■ Task data ■
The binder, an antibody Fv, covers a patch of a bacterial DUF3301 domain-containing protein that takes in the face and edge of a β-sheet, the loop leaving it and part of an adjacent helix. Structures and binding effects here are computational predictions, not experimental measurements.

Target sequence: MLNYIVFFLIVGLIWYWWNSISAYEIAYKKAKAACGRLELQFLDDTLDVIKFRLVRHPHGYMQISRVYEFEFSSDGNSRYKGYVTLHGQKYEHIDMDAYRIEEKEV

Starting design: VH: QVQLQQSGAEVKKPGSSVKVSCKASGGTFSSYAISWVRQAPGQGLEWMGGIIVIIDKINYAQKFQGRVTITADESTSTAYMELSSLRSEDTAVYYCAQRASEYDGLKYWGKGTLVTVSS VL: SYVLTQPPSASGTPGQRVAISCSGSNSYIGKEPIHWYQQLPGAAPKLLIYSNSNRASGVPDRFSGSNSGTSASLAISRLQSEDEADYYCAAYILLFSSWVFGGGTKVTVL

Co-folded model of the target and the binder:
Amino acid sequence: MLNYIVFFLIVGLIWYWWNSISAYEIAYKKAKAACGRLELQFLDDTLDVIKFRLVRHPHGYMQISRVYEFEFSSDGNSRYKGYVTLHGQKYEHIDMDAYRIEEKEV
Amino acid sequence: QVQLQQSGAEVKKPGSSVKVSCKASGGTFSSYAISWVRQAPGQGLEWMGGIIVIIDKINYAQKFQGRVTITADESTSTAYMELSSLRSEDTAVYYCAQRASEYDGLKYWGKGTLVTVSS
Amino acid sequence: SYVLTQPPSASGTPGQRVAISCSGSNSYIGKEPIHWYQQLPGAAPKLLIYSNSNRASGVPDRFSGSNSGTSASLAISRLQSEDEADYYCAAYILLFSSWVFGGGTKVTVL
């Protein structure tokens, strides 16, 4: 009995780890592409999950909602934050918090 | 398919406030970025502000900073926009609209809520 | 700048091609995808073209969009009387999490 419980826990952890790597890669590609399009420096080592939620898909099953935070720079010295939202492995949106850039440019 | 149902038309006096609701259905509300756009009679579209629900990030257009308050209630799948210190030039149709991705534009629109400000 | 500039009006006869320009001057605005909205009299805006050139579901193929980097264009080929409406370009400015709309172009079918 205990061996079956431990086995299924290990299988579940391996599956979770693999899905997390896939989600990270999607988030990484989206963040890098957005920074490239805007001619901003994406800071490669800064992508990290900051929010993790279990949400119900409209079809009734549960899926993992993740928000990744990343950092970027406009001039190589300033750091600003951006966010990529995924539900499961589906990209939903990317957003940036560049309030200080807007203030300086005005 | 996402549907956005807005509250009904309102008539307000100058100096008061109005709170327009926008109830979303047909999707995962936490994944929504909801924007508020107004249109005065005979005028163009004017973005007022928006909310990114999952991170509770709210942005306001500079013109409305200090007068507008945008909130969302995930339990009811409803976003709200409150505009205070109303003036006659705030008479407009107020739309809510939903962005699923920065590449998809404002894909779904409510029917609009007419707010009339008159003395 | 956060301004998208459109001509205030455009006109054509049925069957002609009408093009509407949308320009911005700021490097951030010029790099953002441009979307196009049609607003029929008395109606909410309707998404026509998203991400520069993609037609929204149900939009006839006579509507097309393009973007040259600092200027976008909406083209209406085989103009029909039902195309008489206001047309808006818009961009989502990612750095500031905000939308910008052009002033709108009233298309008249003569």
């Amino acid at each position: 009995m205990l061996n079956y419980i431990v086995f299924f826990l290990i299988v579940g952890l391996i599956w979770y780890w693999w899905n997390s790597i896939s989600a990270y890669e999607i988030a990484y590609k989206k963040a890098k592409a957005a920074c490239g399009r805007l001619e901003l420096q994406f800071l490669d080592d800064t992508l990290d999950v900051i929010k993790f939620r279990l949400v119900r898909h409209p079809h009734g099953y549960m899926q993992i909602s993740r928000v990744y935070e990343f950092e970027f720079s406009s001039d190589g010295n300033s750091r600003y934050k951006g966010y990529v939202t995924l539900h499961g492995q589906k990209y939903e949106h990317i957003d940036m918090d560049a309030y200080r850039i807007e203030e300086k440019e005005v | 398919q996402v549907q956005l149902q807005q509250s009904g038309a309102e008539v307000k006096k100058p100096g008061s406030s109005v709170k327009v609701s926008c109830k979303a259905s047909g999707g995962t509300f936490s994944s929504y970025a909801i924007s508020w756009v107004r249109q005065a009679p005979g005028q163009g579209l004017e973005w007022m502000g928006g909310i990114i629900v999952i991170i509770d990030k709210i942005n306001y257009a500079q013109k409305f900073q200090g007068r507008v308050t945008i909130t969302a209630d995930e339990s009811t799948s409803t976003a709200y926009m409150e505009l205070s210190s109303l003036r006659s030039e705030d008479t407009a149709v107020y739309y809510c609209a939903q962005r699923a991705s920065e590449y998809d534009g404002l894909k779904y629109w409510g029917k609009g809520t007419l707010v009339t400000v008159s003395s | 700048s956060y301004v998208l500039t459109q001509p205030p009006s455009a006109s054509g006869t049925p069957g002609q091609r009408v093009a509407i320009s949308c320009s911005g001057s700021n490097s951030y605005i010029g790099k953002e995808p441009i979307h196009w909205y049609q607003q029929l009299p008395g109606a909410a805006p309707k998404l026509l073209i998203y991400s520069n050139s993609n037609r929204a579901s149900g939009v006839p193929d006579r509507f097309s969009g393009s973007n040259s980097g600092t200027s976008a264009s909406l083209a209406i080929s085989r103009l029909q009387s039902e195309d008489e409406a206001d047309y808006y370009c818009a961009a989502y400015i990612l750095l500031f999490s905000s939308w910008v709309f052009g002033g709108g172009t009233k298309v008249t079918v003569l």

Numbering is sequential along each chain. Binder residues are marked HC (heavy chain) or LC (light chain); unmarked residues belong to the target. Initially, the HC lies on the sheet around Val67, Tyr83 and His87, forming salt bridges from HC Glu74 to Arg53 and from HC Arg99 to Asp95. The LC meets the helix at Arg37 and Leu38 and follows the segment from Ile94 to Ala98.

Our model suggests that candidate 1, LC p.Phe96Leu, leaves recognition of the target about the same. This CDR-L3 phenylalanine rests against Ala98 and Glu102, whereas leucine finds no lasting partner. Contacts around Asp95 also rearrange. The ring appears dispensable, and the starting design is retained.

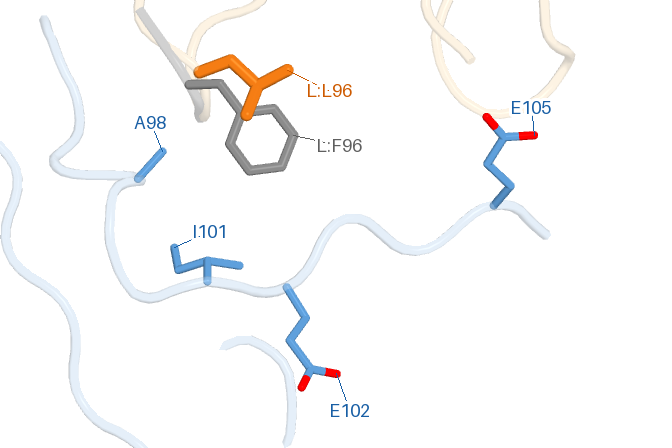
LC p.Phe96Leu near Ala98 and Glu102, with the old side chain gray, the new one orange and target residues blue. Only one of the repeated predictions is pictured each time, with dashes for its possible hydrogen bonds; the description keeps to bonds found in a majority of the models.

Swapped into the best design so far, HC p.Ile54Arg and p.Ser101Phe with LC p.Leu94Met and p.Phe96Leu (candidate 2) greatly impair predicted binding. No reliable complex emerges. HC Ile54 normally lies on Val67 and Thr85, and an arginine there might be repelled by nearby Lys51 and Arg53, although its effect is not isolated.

■ What the exercise asks ■
Every line containing the string "lies" is required; copy each such line from the data.

■ Answer space ■
Numbering is sequential along each chain. Binder residues are marked HC (heavy chain) or LC (light chain); unmarked residues belong to the target. Initially, the HC lies on the sheet around Val67, Tyr83 and His87, forming salt bridges from HC Glu74 to Arg53 and from HC Arg99 to Asp95. The LC meets the helix at Arg37 and Leu38 and follows the segment from Ile94 to Ala98.
Swapped into the best design so far, HC p.Ile54Arg and p.Ser101Phe with LC p.Leu94Met and p.Phe96Leu (candidate 2) greatly impair predicted binding. No reliable complex emerges. HC Ile54 normally lies on Val67 and Thr85, and an arginine there might be repelled by nearby Lys51 and Arg53, although its effect is not isolated.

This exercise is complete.